Vneck Joe Cocker - He's going to get his own line of vnecks and unbuttoned shirts. I think he's singing words from the Bible, not sure here. We'll have to listen for "It Was Good" or "Jesus Wept" to be sure. Nice interpretive dance behind him, always a crowd pleaser. I actually really like this guy, this arrangement was ridiculous. Again, he's not Dexter.

Old Person to go home -- Dexter (surprise!)  Nicole picks -- Dexter. I'm 3 for 3. Also, Steve the Annoying Welshman is really annoying with his telling everyone they can't speak because of time. Sad when you long for Seacrest.

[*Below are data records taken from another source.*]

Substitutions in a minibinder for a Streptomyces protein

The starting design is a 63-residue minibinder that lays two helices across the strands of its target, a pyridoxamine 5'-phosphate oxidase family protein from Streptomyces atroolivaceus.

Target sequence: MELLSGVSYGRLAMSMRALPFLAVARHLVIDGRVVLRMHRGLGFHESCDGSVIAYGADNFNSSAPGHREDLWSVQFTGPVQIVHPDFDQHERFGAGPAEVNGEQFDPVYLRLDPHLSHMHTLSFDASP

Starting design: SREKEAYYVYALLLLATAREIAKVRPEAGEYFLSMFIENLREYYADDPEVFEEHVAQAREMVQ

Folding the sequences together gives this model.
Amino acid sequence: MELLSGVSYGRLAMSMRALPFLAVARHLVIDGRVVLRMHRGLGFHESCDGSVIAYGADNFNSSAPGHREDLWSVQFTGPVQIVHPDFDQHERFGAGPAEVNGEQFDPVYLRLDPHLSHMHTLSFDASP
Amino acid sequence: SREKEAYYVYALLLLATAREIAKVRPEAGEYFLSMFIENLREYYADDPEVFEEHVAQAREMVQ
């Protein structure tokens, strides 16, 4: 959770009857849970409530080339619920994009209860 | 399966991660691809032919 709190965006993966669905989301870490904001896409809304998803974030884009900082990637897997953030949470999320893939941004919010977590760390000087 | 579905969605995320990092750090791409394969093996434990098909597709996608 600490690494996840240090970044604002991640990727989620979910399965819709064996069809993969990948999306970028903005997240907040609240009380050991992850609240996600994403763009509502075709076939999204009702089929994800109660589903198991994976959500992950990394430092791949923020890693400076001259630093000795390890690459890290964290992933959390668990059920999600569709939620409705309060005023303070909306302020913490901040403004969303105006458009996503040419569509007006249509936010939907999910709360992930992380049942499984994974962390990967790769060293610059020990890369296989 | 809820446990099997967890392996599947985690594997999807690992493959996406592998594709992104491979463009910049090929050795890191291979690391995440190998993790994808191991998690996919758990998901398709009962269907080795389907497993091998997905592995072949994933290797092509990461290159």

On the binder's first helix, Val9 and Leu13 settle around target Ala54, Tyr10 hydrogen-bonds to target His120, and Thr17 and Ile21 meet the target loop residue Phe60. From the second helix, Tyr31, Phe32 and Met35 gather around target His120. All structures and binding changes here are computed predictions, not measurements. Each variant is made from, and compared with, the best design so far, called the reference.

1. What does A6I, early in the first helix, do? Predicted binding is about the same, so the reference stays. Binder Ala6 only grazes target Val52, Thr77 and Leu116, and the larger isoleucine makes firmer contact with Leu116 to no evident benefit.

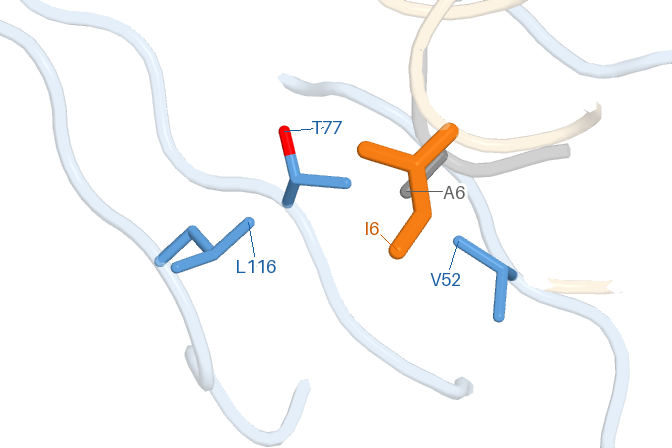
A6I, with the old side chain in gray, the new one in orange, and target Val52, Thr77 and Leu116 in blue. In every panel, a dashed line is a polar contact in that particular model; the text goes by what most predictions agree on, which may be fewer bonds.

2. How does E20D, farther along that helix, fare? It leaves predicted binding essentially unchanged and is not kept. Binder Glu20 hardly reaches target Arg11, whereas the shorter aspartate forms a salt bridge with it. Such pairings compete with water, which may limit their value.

Simone--this girl doesn't belong. Period. This is embarrasing. Like a really bad 80s pop song by Pebbles or someone like that.

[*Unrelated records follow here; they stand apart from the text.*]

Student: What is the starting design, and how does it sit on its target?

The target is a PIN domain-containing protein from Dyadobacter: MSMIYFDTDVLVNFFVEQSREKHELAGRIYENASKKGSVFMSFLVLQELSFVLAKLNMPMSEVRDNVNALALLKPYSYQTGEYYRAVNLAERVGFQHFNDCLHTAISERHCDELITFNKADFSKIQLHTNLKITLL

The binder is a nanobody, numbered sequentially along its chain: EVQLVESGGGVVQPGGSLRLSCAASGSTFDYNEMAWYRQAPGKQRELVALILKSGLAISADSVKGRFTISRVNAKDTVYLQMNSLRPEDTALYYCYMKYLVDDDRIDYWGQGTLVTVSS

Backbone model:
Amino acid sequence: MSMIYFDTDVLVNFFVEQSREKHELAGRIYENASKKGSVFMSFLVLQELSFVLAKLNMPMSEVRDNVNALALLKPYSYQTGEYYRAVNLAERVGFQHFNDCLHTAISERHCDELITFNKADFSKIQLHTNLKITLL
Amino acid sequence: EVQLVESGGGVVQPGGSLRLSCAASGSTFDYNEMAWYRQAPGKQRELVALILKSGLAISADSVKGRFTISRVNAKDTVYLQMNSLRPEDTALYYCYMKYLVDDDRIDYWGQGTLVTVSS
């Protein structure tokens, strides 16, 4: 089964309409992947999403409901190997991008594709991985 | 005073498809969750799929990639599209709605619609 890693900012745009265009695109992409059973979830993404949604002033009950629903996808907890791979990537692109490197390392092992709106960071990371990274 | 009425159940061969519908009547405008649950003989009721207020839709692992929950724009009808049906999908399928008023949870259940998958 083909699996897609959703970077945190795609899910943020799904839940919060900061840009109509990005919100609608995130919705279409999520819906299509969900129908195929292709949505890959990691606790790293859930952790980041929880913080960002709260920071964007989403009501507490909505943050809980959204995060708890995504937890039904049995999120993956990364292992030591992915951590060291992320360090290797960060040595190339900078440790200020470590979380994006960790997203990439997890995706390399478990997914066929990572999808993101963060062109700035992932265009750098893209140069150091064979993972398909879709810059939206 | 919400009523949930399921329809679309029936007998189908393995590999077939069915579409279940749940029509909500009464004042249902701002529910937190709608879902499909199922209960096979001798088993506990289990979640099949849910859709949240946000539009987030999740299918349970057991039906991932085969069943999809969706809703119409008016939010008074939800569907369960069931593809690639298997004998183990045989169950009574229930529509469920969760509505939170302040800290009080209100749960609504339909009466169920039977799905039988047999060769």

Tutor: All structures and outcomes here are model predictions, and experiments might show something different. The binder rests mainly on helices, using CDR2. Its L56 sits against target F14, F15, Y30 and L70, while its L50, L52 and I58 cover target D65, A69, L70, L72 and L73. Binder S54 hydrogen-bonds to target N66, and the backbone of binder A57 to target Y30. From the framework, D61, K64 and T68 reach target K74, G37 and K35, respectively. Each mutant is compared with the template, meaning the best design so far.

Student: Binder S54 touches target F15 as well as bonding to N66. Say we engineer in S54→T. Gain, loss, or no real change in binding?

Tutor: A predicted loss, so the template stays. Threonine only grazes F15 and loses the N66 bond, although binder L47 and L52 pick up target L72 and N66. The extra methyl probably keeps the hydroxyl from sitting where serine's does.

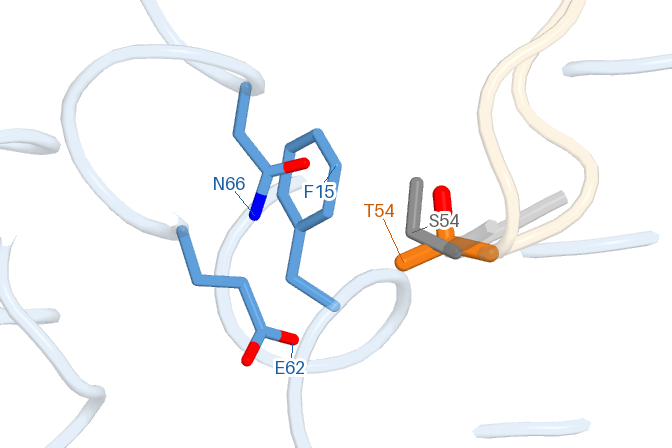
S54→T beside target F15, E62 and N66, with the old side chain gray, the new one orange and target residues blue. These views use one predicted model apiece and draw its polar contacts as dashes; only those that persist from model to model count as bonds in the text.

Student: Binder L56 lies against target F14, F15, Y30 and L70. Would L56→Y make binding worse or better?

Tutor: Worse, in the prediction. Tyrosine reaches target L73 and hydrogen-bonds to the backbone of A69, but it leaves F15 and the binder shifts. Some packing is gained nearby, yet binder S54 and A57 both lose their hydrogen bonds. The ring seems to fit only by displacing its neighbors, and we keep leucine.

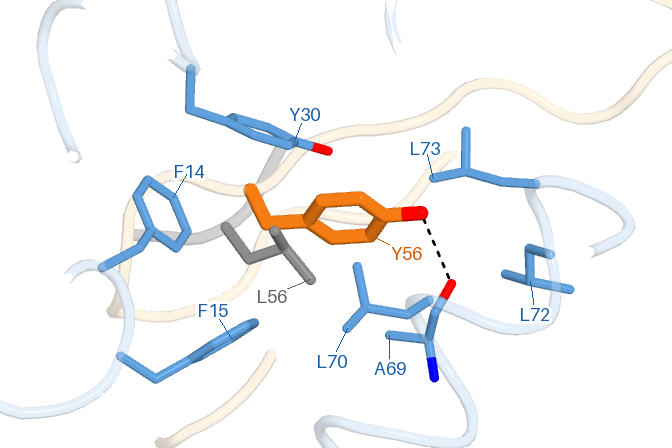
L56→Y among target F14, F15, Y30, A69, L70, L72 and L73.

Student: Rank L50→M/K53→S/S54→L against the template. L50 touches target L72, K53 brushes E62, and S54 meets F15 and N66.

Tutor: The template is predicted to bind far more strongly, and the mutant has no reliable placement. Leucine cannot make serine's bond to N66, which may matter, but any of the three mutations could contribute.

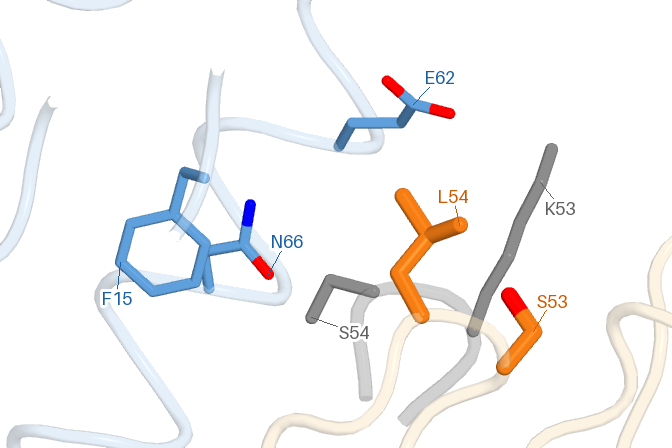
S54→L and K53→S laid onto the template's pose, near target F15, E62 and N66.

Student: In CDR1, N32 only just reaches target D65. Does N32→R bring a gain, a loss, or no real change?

Rachel--It doesn't matter what she sings here, she's through. How about a Justin Bieber/Supremes mashup while dressed like Lyle Lovett? Yep, that works for me. She's like the second coming of Raven Symone (not in the Nickelodeon years, but when she joined the Cosby Show as Olivia and completely stole the show from Rudy).

Drew - Is it ok for a 14 year old to sing a song about an ironworker making money on the side as a stripper? Not sure about the slow arrangement. She can sing though.

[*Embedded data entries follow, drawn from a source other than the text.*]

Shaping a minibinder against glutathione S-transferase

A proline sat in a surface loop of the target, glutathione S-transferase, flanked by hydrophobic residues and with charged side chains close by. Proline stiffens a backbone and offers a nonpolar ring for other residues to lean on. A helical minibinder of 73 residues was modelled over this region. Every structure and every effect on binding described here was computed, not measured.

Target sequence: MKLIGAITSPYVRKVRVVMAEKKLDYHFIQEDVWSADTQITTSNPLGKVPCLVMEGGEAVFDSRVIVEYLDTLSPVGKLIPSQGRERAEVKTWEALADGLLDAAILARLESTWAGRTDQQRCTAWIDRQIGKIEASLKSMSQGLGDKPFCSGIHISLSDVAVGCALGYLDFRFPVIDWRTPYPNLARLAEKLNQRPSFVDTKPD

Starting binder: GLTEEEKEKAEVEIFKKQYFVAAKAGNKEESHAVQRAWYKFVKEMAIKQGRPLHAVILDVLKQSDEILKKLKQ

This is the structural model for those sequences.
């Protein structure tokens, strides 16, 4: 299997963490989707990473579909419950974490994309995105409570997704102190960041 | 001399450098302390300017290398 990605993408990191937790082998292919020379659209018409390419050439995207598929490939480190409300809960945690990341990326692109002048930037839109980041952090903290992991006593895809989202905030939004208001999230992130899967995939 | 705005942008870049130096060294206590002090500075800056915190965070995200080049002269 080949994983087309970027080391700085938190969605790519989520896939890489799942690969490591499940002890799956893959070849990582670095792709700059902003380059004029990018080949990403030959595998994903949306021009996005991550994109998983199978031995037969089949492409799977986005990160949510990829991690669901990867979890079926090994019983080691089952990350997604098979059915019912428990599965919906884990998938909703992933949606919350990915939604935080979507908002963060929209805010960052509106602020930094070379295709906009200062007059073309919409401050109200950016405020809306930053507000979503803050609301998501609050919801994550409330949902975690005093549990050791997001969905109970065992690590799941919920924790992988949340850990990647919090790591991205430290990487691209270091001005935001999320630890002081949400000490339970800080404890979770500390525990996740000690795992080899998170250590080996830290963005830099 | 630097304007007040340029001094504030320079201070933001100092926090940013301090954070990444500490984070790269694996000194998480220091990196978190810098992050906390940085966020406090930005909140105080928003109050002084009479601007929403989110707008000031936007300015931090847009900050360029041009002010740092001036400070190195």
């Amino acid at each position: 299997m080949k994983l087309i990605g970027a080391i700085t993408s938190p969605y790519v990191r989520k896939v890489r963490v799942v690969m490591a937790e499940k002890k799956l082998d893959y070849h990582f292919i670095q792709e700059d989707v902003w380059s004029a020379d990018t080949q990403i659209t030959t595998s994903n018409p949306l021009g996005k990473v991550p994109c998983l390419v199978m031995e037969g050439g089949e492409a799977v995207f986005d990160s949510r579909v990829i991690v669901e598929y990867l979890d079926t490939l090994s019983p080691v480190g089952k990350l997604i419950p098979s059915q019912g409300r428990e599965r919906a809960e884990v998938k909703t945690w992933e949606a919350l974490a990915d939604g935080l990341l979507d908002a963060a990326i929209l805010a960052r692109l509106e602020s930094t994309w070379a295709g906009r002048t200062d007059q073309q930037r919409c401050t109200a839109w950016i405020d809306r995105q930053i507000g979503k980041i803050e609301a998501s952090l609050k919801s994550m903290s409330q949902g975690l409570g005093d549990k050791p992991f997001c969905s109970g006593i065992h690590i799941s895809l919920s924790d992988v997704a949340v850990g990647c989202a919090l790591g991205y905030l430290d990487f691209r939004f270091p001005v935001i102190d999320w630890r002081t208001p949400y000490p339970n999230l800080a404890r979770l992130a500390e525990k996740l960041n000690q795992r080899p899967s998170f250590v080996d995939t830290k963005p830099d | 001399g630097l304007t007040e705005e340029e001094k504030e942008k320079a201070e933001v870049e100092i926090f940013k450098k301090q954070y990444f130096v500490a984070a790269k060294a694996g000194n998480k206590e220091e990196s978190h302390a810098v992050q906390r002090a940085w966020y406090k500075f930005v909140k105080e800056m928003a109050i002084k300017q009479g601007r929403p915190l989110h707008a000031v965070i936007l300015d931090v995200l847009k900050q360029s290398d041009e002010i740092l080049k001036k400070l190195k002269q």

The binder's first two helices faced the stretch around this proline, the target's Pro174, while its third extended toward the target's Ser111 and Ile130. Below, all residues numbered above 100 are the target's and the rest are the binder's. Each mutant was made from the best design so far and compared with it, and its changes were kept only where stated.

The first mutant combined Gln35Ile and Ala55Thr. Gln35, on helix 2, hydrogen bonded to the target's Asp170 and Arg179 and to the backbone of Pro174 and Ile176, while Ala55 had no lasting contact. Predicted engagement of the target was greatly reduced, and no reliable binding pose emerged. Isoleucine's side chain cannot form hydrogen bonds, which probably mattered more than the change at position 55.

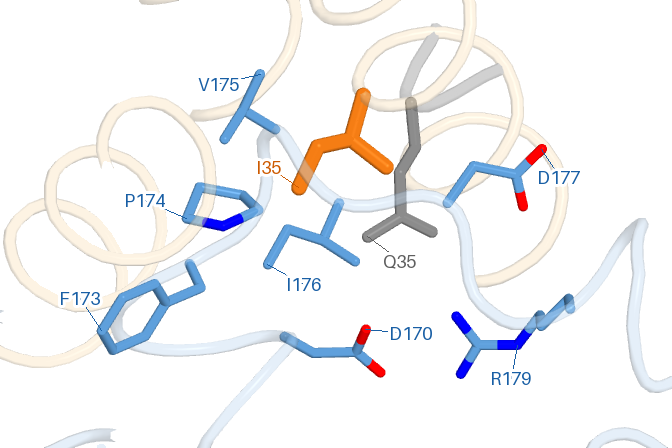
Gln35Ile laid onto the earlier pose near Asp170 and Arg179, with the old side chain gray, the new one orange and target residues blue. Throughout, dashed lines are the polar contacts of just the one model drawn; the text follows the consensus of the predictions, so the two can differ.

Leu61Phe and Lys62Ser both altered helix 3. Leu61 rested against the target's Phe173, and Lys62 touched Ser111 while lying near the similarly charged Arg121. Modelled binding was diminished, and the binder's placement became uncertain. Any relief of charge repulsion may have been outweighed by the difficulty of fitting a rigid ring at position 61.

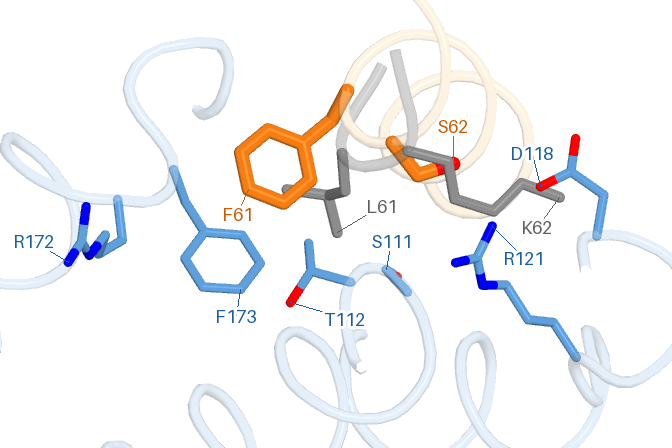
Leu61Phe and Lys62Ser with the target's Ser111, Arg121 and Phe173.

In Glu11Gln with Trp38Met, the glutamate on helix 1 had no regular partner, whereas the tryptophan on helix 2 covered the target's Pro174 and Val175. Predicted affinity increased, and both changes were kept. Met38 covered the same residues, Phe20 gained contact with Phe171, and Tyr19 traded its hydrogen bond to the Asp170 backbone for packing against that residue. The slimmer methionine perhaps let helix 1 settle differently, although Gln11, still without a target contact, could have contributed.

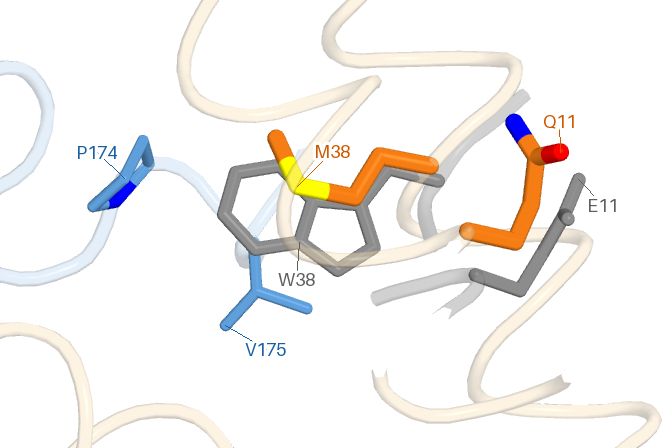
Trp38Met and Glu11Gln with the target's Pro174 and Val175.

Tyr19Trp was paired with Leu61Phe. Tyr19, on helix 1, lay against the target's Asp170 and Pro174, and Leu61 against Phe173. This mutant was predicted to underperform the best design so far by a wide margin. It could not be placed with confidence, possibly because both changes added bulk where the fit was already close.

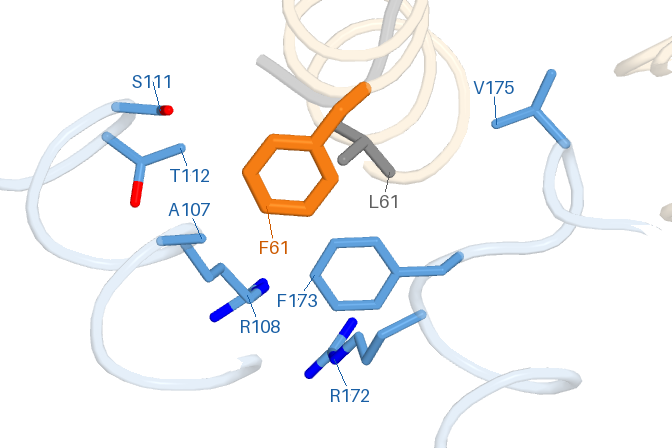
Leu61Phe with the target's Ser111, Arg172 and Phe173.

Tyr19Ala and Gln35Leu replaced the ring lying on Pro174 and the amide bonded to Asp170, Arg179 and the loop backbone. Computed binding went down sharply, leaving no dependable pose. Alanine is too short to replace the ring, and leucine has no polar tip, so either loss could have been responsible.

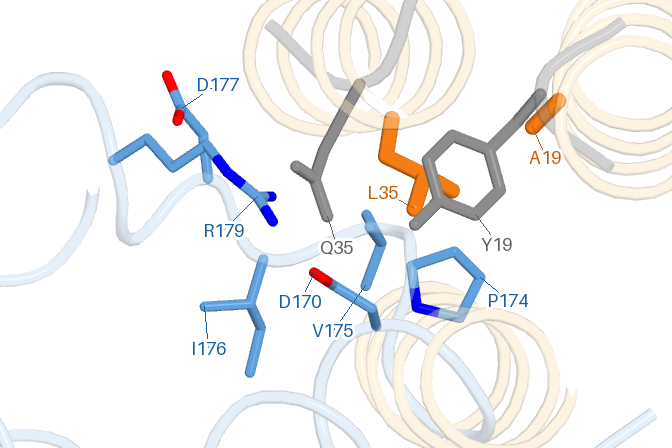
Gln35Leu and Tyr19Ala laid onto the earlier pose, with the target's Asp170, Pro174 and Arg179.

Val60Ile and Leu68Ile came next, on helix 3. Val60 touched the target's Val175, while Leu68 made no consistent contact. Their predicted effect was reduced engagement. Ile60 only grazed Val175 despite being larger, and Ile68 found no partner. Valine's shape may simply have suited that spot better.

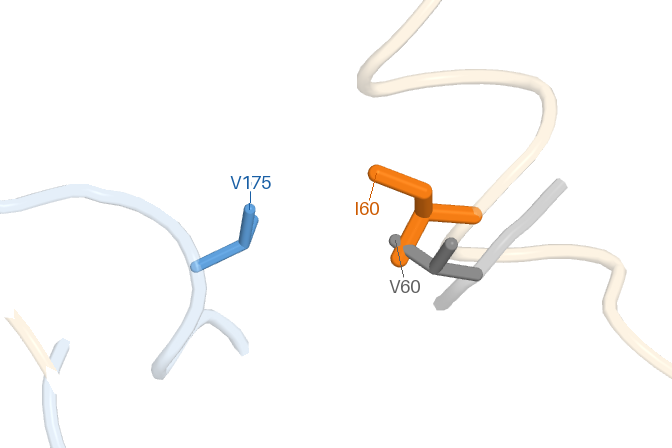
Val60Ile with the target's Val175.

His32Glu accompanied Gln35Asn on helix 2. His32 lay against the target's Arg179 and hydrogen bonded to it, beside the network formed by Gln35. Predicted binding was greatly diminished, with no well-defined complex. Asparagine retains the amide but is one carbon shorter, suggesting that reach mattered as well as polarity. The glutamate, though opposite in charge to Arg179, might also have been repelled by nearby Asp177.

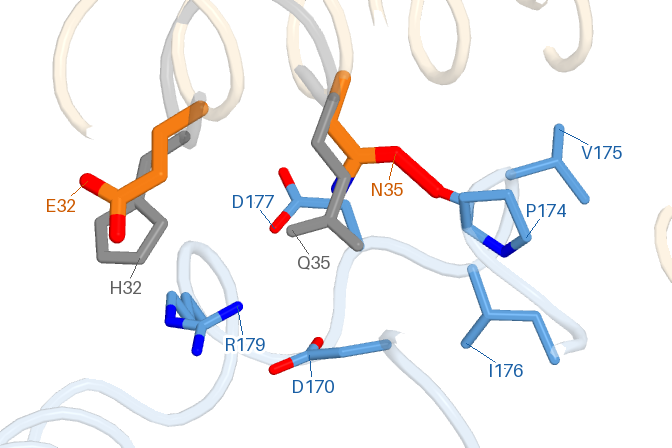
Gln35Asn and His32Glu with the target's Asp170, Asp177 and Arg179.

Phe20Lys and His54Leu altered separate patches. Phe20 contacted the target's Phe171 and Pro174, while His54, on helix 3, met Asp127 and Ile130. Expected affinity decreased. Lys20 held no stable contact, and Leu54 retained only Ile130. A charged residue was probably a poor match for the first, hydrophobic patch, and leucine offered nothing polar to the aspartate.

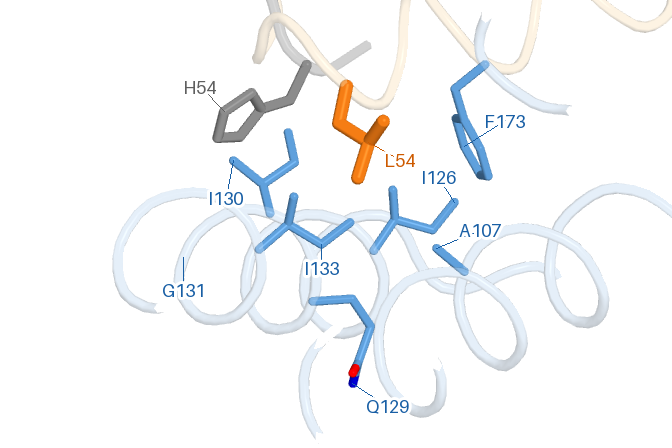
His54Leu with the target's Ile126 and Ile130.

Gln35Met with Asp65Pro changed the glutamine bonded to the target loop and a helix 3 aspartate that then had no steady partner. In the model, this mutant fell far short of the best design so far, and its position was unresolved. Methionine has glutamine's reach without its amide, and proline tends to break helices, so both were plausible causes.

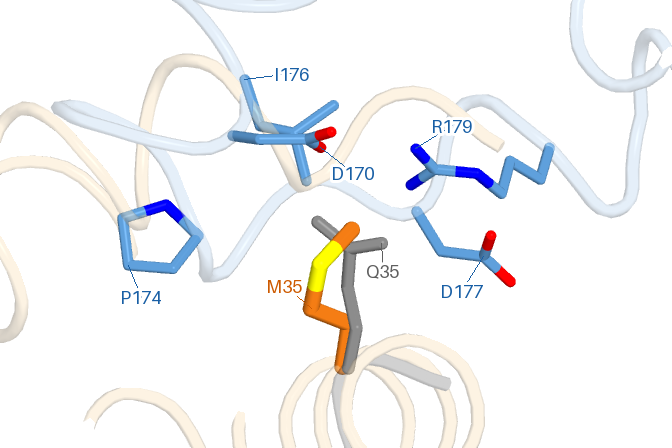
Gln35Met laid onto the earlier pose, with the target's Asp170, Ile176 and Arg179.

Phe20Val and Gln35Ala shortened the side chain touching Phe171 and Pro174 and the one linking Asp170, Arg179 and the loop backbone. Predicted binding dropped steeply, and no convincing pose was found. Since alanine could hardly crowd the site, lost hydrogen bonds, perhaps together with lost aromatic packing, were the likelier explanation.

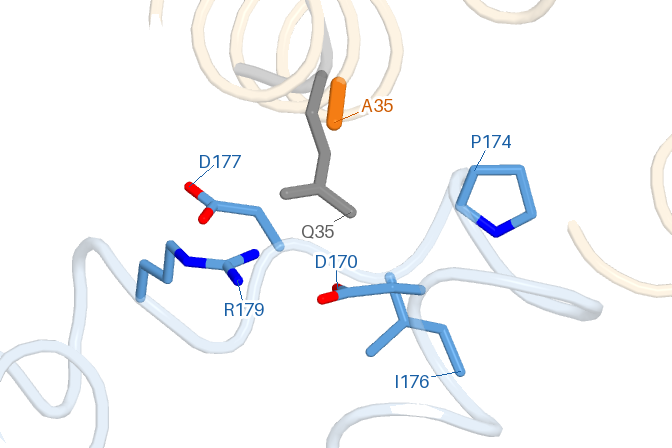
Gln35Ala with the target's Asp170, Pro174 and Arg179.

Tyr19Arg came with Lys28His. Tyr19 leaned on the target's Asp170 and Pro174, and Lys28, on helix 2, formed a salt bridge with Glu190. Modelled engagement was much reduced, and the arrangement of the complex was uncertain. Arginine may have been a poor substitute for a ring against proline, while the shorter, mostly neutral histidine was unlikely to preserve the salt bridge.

Tiah -- What in the F? This is the scariest song ever. And I thought Annie Lennox was creepy back in the 80s. She's giving Marilyn Manson a run for his money even. That was intense.

Melanie -- I Have Nothing. Yep, this is the stuff. This girl is guaranteed to be a huge star. Until she hit that note on the word "close". But hey, we all screw up here and there. Maybe a bit too high for her but man she can sing.

Simon should send home - Simone and Tiah.  Simon sends home - Simone and Tiah. America, you don't need judges when you have me.